● TASK OBJECTIVE
Starting with the line that has "In trial 2, S" in the records below and ending with the line that has "The target is", output those lines exactly and nothing more; omit the pictures.

===== DATASET ENTRIES =====

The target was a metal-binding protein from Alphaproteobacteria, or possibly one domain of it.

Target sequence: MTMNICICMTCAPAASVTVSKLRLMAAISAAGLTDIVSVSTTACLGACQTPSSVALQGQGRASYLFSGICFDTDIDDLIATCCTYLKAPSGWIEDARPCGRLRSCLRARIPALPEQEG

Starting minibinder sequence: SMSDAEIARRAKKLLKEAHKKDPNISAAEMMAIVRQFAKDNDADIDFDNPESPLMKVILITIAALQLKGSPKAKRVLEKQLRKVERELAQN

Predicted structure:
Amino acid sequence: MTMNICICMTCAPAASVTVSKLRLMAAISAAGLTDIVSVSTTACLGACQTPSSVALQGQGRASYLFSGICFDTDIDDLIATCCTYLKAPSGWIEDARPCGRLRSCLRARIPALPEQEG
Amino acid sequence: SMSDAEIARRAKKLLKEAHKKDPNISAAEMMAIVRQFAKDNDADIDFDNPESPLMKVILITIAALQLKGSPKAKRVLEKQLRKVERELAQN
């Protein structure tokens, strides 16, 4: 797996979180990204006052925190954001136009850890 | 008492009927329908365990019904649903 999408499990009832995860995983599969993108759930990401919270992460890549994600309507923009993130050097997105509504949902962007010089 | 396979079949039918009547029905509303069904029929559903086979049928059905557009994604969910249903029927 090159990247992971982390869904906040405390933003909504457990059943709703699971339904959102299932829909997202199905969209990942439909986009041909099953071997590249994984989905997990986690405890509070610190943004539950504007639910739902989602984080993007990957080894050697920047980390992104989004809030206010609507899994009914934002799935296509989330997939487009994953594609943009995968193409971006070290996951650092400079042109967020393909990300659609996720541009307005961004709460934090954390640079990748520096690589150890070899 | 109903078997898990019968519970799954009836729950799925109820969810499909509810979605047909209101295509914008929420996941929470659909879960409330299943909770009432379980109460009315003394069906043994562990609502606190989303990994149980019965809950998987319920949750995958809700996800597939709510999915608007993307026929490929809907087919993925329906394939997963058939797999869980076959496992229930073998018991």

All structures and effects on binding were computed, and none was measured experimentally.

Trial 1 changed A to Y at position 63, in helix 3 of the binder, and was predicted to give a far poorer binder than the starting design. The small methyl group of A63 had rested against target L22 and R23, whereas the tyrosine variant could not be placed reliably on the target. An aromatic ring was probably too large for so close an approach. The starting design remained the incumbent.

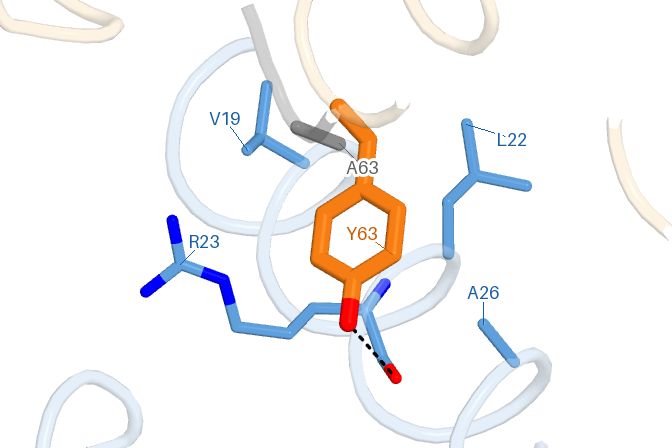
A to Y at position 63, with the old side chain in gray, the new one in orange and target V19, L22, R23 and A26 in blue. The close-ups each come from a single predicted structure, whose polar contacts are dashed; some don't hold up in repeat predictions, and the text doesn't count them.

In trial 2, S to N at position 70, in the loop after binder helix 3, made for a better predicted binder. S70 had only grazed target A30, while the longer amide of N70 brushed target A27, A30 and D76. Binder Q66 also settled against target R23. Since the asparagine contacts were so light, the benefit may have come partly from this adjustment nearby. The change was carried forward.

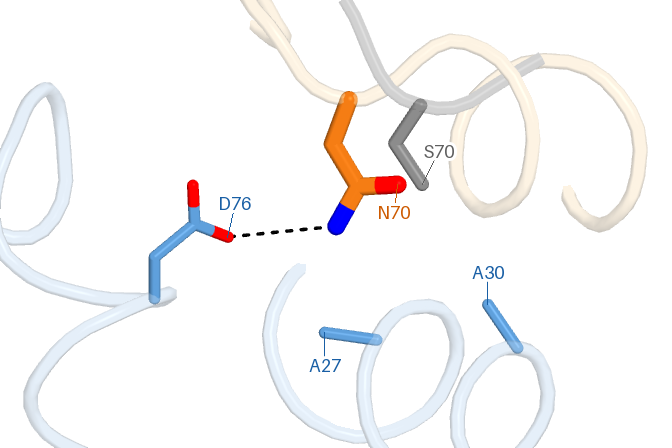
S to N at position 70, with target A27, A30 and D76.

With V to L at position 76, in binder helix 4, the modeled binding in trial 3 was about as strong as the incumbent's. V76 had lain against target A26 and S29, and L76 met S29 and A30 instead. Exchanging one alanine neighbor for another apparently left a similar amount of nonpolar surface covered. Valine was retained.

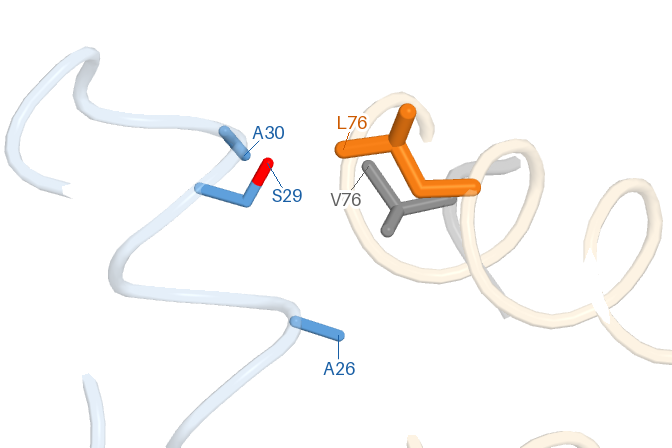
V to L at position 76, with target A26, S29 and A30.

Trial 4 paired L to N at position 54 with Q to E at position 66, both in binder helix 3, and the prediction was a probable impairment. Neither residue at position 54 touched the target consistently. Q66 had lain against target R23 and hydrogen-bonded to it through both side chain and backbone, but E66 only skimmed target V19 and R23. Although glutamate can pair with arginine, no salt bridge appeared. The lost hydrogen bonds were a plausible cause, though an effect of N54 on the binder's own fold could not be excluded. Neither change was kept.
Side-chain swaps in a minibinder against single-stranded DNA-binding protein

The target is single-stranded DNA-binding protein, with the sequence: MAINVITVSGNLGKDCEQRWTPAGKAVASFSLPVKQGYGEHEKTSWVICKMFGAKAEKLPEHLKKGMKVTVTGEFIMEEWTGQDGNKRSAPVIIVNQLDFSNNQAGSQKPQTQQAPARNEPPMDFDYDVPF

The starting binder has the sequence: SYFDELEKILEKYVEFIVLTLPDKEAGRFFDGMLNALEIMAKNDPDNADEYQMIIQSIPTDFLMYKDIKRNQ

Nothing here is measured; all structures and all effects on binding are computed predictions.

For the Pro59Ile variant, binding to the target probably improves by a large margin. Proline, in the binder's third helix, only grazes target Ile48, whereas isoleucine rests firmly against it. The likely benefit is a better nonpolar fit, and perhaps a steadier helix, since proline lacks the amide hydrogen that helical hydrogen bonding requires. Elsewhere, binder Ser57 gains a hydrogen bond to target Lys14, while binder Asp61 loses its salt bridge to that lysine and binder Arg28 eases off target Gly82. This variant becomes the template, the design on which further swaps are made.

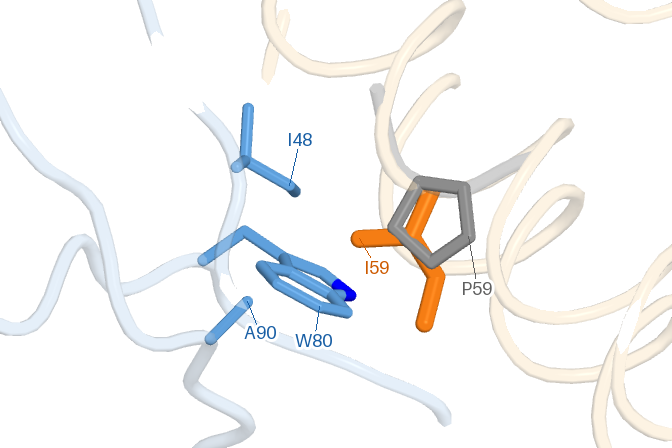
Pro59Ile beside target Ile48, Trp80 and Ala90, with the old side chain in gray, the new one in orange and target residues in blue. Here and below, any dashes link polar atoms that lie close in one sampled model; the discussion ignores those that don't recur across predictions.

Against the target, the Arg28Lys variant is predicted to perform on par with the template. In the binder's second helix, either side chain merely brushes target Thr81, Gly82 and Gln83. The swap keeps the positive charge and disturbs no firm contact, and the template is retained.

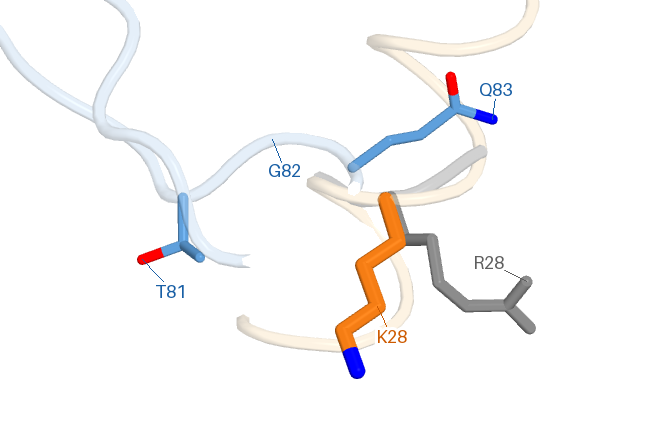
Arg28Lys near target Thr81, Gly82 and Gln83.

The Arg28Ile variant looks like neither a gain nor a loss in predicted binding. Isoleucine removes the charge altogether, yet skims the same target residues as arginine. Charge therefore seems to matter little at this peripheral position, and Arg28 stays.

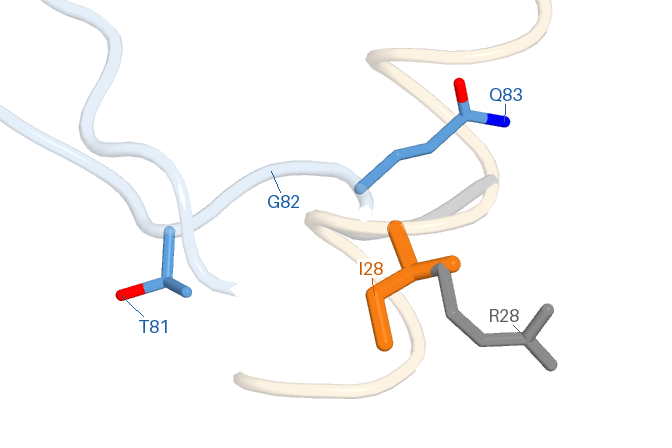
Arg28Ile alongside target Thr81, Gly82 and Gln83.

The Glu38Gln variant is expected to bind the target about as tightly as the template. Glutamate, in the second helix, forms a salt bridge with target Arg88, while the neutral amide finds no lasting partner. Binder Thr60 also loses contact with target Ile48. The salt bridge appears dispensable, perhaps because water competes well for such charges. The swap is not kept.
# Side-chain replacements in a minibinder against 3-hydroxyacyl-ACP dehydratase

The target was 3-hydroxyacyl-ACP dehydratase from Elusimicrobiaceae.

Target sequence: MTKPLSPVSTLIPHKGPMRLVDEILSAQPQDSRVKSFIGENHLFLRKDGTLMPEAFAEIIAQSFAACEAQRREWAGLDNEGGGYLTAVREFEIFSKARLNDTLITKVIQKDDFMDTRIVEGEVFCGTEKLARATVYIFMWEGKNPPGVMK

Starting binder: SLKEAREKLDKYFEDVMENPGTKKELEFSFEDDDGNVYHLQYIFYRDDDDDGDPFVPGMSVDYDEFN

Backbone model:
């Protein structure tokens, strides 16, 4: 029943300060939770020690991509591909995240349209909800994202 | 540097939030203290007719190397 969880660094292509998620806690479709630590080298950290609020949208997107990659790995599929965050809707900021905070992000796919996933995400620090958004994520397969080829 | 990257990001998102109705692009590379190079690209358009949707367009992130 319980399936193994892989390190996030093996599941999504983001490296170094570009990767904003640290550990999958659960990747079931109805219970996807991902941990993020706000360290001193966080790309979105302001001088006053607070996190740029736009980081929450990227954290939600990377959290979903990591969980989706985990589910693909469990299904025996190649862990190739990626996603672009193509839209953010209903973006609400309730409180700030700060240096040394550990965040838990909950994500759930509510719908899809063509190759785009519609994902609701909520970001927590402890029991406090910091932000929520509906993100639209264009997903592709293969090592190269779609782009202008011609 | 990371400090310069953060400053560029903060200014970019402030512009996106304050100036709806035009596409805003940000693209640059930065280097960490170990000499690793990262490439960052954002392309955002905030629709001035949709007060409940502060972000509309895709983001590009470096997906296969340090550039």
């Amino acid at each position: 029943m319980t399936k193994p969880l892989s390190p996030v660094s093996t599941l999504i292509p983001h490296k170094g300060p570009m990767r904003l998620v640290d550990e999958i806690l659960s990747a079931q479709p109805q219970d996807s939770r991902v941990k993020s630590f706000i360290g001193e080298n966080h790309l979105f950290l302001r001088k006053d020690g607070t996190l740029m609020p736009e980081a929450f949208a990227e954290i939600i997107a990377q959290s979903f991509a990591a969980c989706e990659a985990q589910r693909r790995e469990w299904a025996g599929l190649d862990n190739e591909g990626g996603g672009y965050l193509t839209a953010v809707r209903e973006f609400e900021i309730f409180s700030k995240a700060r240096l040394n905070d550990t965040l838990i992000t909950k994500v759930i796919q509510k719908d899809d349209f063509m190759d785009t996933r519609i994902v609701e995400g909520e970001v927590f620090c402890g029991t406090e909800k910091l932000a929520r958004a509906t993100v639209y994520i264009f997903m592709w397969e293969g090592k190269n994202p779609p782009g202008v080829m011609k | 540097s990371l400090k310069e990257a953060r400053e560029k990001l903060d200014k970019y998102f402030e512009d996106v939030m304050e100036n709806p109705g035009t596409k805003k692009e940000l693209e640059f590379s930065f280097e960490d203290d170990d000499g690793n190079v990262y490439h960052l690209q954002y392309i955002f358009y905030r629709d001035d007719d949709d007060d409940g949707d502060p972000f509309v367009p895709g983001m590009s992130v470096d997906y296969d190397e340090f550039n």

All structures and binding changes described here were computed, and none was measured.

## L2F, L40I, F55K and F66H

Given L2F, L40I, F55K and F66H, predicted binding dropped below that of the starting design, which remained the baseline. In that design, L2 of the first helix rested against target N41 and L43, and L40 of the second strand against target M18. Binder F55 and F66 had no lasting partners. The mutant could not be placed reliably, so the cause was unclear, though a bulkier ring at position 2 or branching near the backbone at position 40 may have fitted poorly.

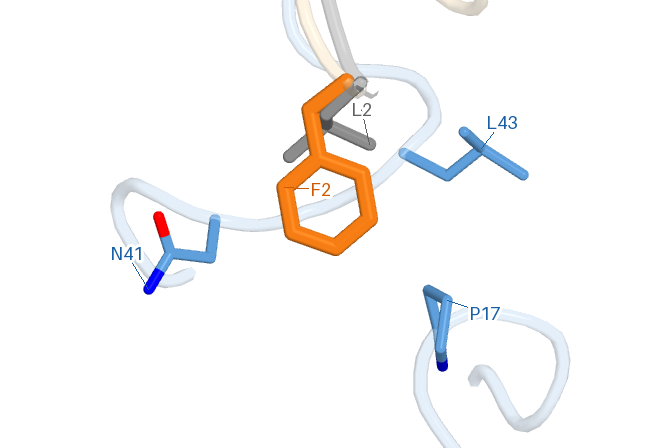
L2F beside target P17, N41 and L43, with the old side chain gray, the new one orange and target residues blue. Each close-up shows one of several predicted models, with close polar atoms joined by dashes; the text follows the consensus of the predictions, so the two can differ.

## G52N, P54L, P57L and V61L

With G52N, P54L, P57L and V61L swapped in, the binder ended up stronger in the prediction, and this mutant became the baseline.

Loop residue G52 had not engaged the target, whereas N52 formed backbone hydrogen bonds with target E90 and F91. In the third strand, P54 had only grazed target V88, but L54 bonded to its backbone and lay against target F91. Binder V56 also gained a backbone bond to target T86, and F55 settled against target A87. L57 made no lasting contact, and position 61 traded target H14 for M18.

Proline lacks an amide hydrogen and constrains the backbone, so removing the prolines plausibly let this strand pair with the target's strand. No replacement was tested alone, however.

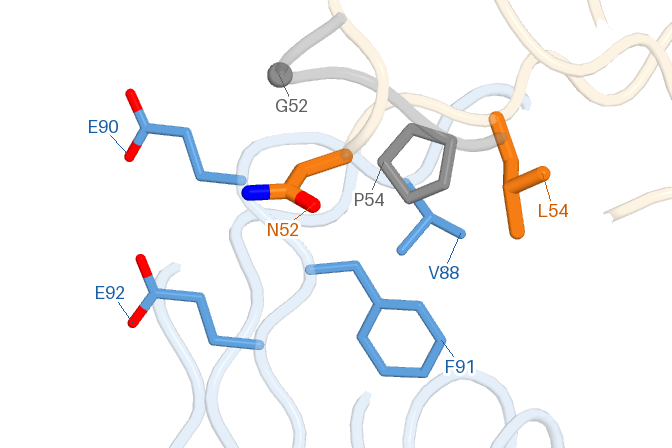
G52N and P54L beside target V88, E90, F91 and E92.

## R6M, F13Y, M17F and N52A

=====

● SOLUTION BELOW
In trial 2, S to N at position 70, in the loop after binder helix 3, made for a better predicted binder. S70 had only grazed target A30, while the longer amide of N70 brushed target A27, A30 and D76. Binder Q66 also settled against target R23. Since the asparagine contacts were so light, the benefit may have come partly from this adjustment nearby. The change was carried forward.

S to N at position 70, with target A27, A30 and D76.

With V to L at position 76, in binder helix 4, the modeled binding in trial 3 was about as strong as the incumbent's. V76 had lain against target A26 and S29, and L76 met S29 and A30 instead. Exchanging one alanine neighbor for another apparently left a similar amount of nonpolar surface covered. Valine was retained.

V to L at position 76, with target A26, S29 and A30.

Trial 4 paired L to N at position 54 with Q to E at position 66, both in binder helix 3, and the prediction was a probable impairment. Neither residue at position 54 touched the target consistently. Q66 had lain against target R23 and hydrogen-bonded to it through both side chain and backbone, but E66 only skimmed target V19 and R23. Although glutamate can pair with arginine, no salt bridge appeared. The lost hydrogen bonds were a plausible cause, though an effect of N54 on the binder's own fold could not be excluded. Neither change was kept.
Side-chain swaps in a minibinder against single-stranded DNA-binding protein

The target is single-stranded DNA-binding protein, with the sequence: MAINVITVSGNLGKDCEQRWTPAGKAVASFSLPVKQGYGEHEKTSWVICKMFGAKAEKLPEHLKKGMKVTVTGEFIMEEWTGQDGNKRSAPVIIVNQLDFSNNQAGSQKPQTQQAPARNEPPMDFDYDVPF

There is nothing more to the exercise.